The devil fish has a limited range and a low rate of reproduction. As a result, it is sensitive to environmental changes.[7][5] Its population trend is decreasing. Most of the information on the giant devil ray has been gathered through bycatch data because the species has a high bycatch mortality. Giant devil ray mortalities are mostly reported as bycatch from swordfish nets, and occasionally reported as bycatch from longlines, purse seines, trawls, trammel nets, and tuna traps.[3] There are many threats against the giant devil ray such as fishing, resource harvesting (being taken as bycatch in different fisheries), industrial garbage, and solid waste.[6] The main threats to this species come from pollution in the Mediterranean and bycatch capture in various fishing equipment including trawls, tuna traps, and dragnets meant for swordfish.[5][7] All species of the genus Mobula have been targeted by recreational and commercial fisheries for centuries.[8] Fisheries in Gaza and Egypt are reported to catch giant devil rays for local consumption, and they are reported as bycatch in various places including the Indian Ocean and Atlantic Ocean.[8]

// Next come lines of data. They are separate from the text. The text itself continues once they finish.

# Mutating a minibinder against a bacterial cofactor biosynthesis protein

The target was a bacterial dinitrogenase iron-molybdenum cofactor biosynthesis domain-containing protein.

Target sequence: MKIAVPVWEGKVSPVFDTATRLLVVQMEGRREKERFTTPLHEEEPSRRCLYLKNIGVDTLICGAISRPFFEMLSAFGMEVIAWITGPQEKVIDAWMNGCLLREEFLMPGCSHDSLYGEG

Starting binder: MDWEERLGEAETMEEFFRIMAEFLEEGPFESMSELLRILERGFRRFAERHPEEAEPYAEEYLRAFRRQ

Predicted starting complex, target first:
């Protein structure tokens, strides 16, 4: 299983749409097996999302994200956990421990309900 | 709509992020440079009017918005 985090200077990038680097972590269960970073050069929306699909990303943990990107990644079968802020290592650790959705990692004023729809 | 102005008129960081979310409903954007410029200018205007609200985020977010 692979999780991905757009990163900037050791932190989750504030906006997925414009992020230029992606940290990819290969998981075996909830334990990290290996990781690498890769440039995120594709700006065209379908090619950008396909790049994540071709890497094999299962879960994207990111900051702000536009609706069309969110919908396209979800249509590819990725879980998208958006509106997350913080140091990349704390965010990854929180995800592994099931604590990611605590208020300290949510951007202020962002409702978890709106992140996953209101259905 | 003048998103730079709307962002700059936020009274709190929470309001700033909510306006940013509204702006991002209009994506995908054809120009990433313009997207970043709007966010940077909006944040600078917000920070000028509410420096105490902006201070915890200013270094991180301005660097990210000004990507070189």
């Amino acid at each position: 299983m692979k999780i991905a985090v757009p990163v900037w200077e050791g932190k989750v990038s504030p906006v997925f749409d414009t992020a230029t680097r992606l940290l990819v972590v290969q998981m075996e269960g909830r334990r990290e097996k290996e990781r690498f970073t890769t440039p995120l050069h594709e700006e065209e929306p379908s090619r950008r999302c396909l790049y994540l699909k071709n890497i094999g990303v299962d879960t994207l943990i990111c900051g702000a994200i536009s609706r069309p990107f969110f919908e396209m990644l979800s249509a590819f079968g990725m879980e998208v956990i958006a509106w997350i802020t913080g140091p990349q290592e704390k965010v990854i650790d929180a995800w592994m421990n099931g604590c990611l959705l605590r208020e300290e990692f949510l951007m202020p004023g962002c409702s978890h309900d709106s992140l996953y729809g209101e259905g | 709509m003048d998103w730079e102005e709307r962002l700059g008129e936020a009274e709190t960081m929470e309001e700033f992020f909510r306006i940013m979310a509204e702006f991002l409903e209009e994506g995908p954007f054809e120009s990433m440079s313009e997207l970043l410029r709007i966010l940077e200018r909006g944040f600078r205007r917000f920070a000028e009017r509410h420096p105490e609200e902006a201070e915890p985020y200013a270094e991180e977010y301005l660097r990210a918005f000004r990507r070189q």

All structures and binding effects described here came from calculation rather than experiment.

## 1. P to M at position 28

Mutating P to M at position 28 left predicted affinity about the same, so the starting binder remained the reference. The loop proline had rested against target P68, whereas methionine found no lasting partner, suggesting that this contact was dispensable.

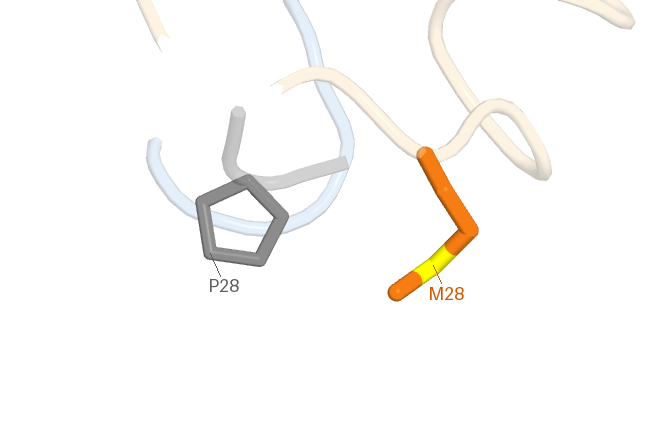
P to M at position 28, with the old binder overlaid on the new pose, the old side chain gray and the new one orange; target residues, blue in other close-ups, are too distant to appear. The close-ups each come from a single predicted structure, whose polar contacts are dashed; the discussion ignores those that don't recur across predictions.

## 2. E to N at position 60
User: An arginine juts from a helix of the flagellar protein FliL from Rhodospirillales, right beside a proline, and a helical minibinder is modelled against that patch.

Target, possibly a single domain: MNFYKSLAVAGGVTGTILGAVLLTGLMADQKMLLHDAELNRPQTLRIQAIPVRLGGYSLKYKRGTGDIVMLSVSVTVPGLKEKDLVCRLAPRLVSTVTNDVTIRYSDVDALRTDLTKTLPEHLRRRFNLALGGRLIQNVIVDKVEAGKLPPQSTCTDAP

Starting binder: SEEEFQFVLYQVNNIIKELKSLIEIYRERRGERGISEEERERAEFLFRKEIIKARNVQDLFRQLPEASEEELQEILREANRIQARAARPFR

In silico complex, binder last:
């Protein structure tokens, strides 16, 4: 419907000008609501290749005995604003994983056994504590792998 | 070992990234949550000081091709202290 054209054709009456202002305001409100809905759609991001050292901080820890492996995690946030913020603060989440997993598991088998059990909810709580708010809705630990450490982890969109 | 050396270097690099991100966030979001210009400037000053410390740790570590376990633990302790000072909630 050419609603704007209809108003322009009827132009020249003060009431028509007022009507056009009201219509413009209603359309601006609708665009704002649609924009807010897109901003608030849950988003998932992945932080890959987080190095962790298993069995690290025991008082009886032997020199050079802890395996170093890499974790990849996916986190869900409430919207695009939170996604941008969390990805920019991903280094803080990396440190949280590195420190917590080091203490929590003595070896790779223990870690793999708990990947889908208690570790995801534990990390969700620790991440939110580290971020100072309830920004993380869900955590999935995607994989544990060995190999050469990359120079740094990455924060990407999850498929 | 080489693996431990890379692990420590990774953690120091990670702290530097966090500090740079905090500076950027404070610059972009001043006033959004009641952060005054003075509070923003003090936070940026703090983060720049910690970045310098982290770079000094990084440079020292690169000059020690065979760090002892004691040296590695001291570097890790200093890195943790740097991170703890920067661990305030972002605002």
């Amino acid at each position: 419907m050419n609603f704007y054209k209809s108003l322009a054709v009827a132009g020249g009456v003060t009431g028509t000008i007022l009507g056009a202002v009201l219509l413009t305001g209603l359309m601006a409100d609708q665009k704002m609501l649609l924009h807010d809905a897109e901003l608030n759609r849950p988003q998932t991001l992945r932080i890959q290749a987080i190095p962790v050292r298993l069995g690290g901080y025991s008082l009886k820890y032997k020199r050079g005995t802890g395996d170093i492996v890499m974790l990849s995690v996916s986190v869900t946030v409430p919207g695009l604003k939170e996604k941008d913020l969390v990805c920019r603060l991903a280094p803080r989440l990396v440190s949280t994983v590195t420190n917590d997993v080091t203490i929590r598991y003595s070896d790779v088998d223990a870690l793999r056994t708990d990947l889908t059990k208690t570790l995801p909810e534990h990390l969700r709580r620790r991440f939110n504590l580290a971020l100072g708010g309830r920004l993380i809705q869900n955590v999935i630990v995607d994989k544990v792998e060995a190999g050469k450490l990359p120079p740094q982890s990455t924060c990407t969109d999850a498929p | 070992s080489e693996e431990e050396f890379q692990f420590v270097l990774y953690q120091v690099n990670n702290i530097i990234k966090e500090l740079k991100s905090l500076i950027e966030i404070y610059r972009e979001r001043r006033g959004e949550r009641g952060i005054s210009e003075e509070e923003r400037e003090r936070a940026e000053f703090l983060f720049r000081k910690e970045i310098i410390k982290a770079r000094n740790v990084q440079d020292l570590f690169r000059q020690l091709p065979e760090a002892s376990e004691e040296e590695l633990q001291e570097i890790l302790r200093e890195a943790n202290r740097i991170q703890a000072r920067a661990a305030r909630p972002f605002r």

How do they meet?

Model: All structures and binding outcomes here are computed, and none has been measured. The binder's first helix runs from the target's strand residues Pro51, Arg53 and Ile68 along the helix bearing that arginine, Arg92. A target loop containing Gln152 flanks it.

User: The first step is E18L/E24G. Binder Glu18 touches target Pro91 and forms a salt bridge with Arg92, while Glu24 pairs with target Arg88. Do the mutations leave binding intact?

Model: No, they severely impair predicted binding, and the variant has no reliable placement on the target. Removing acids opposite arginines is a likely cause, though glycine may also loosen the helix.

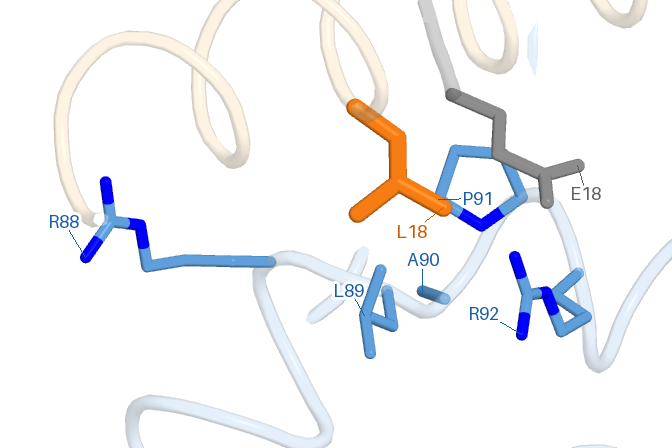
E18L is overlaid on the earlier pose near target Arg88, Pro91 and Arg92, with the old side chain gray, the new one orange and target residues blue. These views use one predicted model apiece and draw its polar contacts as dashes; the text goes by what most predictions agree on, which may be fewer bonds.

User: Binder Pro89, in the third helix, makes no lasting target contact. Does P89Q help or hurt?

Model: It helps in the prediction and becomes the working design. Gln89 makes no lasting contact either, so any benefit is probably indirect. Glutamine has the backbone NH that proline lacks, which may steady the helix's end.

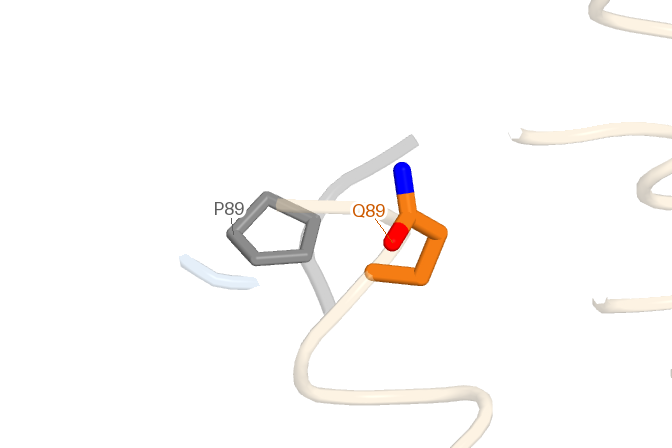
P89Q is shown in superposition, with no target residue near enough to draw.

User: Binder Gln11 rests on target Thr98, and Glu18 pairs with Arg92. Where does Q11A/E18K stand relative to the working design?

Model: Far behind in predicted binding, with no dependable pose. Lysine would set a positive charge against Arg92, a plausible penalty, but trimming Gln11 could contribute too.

The 2004 IUCN Red List listed the devil fish as a vulnerable species. It was reclassified as endangered in 2006 due to low population resilience coupled with continued high bycatch mortality.[1] In June 2018 the New Zealand Department of Conservation classified the devil fish as “Data Deficient” with the qualifier “Secure Overseas” under the New Zealand Threat Classification System.[9] Off of the Adriatic Sea, the giant devil ray is legally protected in Italy and Croatia. Fishing, transportation, landing, and trade of the giant devil ray is forbidden in Albania. The giant devil ray is also protected under the Bern and Barcelona conventions.[4]

Further Information

The adult Devil Seals are usually encountered solitary or in pairs, although occasionally groups of 2 to 6 pre-adults can be seen near the coast or offshore.
Seen from the surface, it is sometimes a pectoral fin slicing through the water, like a fin, which can make it possible to spot a devil of the sea.
The animal can occasionally be seen jumping out of the water!

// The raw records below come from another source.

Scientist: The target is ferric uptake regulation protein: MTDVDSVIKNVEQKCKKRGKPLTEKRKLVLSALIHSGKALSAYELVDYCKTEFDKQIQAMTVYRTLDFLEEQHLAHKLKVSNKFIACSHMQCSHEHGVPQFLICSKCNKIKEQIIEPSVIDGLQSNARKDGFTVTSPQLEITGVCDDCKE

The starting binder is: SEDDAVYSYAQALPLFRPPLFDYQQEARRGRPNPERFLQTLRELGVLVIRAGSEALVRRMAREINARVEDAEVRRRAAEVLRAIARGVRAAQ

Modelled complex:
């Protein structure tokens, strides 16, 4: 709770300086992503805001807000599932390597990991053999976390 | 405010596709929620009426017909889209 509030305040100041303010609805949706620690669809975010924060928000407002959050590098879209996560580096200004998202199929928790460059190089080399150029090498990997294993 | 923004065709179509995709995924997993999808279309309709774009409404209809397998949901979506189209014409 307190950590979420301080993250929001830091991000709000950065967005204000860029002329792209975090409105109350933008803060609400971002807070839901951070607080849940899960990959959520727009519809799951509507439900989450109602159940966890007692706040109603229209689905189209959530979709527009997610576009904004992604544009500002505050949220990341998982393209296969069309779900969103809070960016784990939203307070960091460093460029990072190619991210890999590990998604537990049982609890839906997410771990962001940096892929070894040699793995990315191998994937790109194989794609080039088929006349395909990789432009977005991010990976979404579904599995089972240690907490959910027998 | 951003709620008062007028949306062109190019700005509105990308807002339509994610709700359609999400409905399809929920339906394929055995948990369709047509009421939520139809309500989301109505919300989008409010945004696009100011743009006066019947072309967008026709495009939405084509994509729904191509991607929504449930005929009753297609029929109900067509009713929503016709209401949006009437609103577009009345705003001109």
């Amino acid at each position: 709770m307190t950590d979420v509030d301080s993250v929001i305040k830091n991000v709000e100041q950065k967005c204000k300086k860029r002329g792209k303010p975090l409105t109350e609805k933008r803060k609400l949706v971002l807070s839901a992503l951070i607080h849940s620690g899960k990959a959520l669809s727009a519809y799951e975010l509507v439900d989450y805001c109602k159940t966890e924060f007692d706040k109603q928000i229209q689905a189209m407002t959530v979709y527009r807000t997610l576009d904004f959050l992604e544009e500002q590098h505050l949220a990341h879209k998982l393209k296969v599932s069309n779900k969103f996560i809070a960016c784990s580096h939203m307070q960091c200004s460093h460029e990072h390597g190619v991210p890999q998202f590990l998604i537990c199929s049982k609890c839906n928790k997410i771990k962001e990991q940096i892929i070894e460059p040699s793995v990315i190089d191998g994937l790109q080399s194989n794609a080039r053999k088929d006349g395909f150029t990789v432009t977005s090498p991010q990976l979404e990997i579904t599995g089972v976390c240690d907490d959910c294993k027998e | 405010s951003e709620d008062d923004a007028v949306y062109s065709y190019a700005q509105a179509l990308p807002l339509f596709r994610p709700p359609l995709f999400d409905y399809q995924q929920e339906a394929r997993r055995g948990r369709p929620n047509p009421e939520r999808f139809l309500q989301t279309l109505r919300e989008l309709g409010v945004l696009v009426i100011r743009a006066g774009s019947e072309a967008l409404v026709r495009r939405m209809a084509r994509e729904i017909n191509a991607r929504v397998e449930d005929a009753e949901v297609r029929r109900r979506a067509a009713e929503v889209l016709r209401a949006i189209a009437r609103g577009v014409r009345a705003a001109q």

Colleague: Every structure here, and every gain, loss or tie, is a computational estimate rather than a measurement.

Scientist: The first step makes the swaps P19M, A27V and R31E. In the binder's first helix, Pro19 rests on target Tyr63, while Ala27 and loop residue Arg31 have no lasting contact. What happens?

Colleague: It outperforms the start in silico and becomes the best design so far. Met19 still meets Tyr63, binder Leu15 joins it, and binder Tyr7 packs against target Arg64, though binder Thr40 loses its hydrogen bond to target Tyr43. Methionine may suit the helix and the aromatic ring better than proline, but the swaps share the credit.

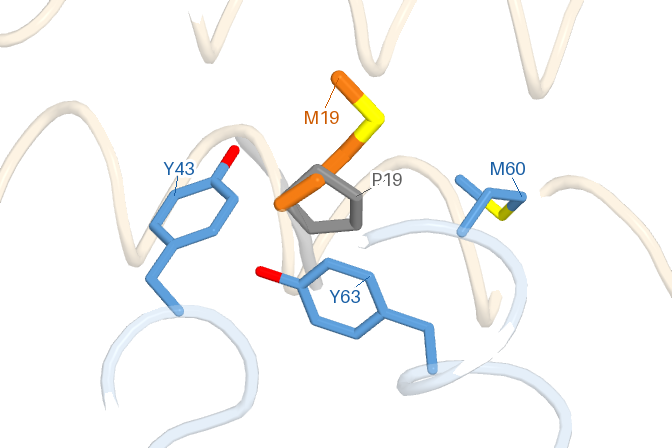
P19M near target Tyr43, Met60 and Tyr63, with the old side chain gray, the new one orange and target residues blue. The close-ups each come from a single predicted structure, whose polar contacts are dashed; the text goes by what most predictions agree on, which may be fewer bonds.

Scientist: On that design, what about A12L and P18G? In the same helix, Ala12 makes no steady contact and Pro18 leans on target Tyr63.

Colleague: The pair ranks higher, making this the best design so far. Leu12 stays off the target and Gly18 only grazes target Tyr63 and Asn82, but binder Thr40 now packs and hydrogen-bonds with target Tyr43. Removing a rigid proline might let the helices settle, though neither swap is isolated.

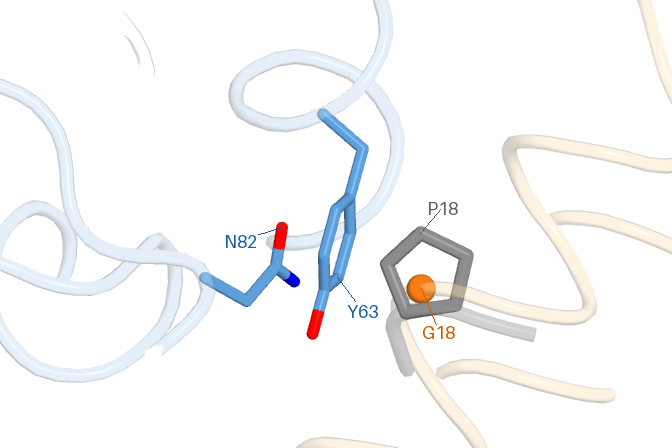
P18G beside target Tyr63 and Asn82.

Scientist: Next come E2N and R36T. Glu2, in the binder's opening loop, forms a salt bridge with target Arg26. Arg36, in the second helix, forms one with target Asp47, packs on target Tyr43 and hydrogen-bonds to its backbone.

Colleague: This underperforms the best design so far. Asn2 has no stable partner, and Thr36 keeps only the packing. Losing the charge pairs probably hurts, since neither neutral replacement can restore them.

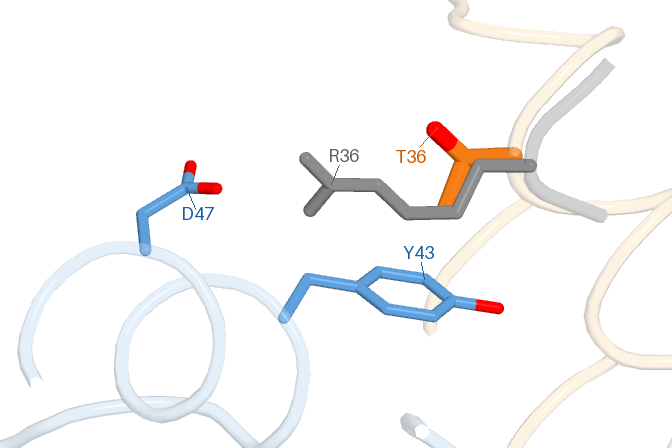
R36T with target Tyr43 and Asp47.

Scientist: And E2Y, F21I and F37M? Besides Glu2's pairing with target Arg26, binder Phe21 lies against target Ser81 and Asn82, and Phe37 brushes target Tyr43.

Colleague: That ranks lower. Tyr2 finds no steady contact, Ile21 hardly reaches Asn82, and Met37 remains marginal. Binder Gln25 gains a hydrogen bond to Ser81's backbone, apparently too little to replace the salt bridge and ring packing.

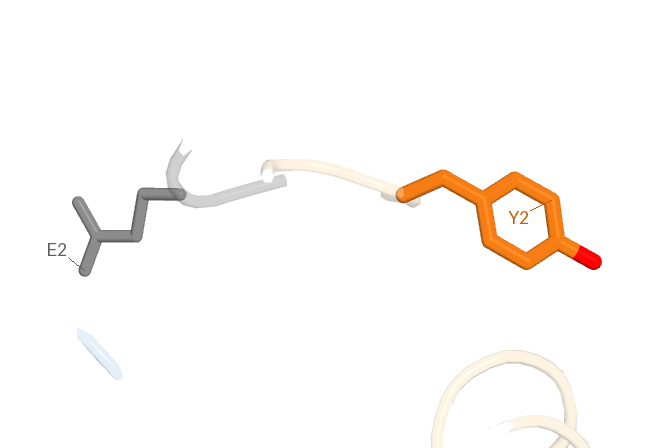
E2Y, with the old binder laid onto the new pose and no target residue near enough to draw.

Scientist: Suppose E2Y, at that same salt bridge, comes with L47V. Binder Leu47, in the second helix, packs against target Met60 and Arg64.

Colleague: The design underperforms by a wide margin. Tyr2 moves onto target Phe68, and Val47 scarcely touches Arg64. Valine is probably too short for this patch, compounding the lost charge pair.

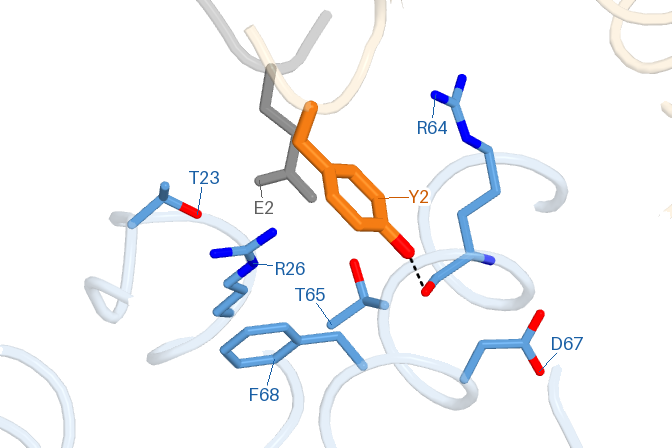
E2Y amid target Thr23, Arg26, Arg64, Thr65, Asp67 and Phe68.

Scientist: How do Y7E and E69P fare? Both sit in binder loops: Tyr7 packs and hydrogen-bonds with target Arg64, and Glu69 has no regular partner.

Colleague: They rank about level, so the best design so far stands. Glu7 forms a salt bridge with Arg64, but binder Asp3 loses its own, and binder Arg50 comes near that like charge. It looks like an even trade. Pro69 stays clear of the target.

Mobula mobularhas a low reproduction rate with limited litters. Therefore, it is extremely vulnerable and sensitive to environmental changes. The main threats to this species therefore come from pollution in the Mediterranean. It is also the object, accidental certainly, of the involuntary capture by various fishing equipment (trawls, traps, dredges intended for swordfish, etc.). It has hardly any predator locally, except humans.
It rarely appears on fishmongers’ stalls (a little more occasionally in Sicily).

Two associations carry out joint monitoring of this ray in the Mediterranean: AILERONS and Corsica – Research Group on Mediterranean Sharks(forms to be filled in on the context of the observation and photo collections).

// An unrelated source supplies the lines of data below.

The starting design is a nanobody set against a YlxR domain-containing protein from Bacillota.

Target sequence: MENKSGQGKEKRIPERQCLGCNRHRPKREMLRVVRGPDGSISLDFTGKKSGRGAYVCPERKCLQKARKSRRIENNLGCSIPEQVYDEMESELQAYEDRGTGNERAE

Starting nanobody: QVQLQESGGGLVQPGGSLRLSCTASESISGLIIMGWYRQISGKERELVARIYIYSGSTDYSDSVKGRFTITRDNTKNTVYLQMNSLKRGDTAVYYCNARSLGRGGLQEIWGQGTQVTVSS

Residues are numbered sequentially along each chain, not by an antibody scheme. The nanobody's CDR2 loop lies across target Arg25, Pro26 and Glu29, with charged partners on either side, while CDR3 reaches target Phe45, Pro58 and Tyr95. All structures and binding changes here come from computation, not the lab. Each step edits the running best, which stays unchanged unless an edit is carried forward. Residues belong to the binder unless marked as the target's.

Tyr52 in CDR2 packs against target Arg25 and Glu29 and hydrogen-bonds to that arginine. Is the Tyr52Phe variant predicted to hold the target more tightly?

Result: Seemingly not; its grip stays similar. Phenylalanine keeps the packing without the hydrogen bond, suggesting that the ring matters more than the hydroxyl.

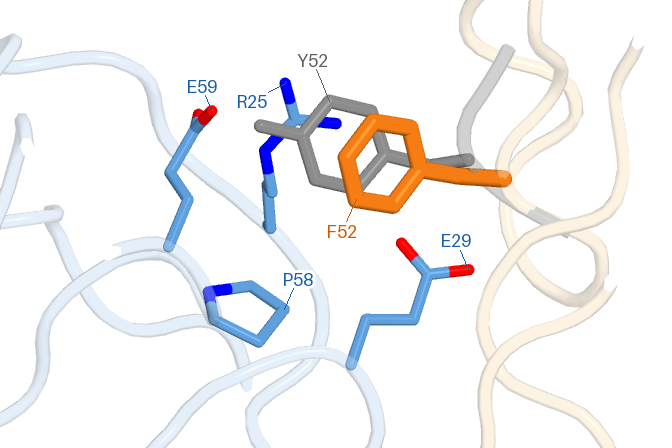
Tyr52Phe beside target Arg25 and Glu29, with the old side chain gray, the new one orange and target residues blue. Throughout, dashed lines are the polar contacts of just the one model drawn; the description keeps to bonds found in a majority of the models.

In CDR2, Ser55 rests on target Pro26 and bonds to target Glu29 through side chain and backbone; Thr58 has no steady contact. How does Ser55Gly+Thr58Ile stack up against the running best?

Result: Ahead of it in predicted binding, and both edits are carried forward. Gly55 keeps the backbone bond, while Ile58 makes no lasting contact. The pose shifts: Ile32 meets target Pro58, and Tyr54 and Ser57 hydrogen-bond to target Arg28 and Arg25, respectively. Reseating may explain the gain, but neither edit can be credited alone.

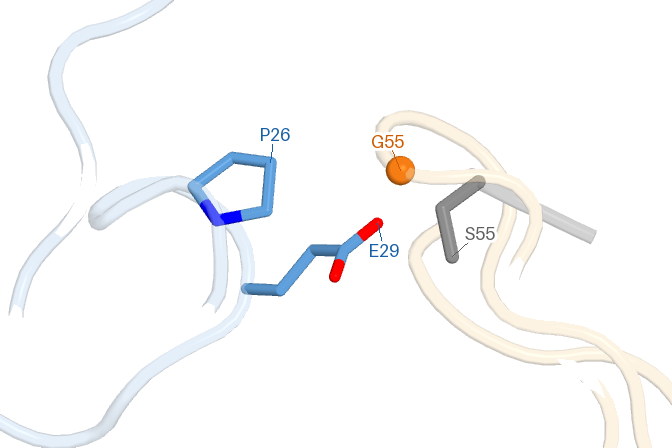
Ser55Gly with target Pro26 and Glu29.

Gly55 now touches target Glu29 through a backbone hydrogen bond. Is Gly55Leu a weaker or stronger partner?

Understanding the correct taxonomy of manta and devil rays ( Mobula spp.) Has remained difficult since the initial description of the first two species of the monotypic Mobulidae family at the end of the 18th century (Bonnaterre, 1788; Walbaum, 1792). Confusion has persisted in nomenclature for centuries, exacerbated by erroneous reports and identifications of mobulid species across the world’s oceans. It is very likely that the descriptions and studies evoking the large sizes of these animals, blithely exceeding 5 m, were in fact carried out on Mobula birostris , lost in the Mediterranean where they had never been reported until then.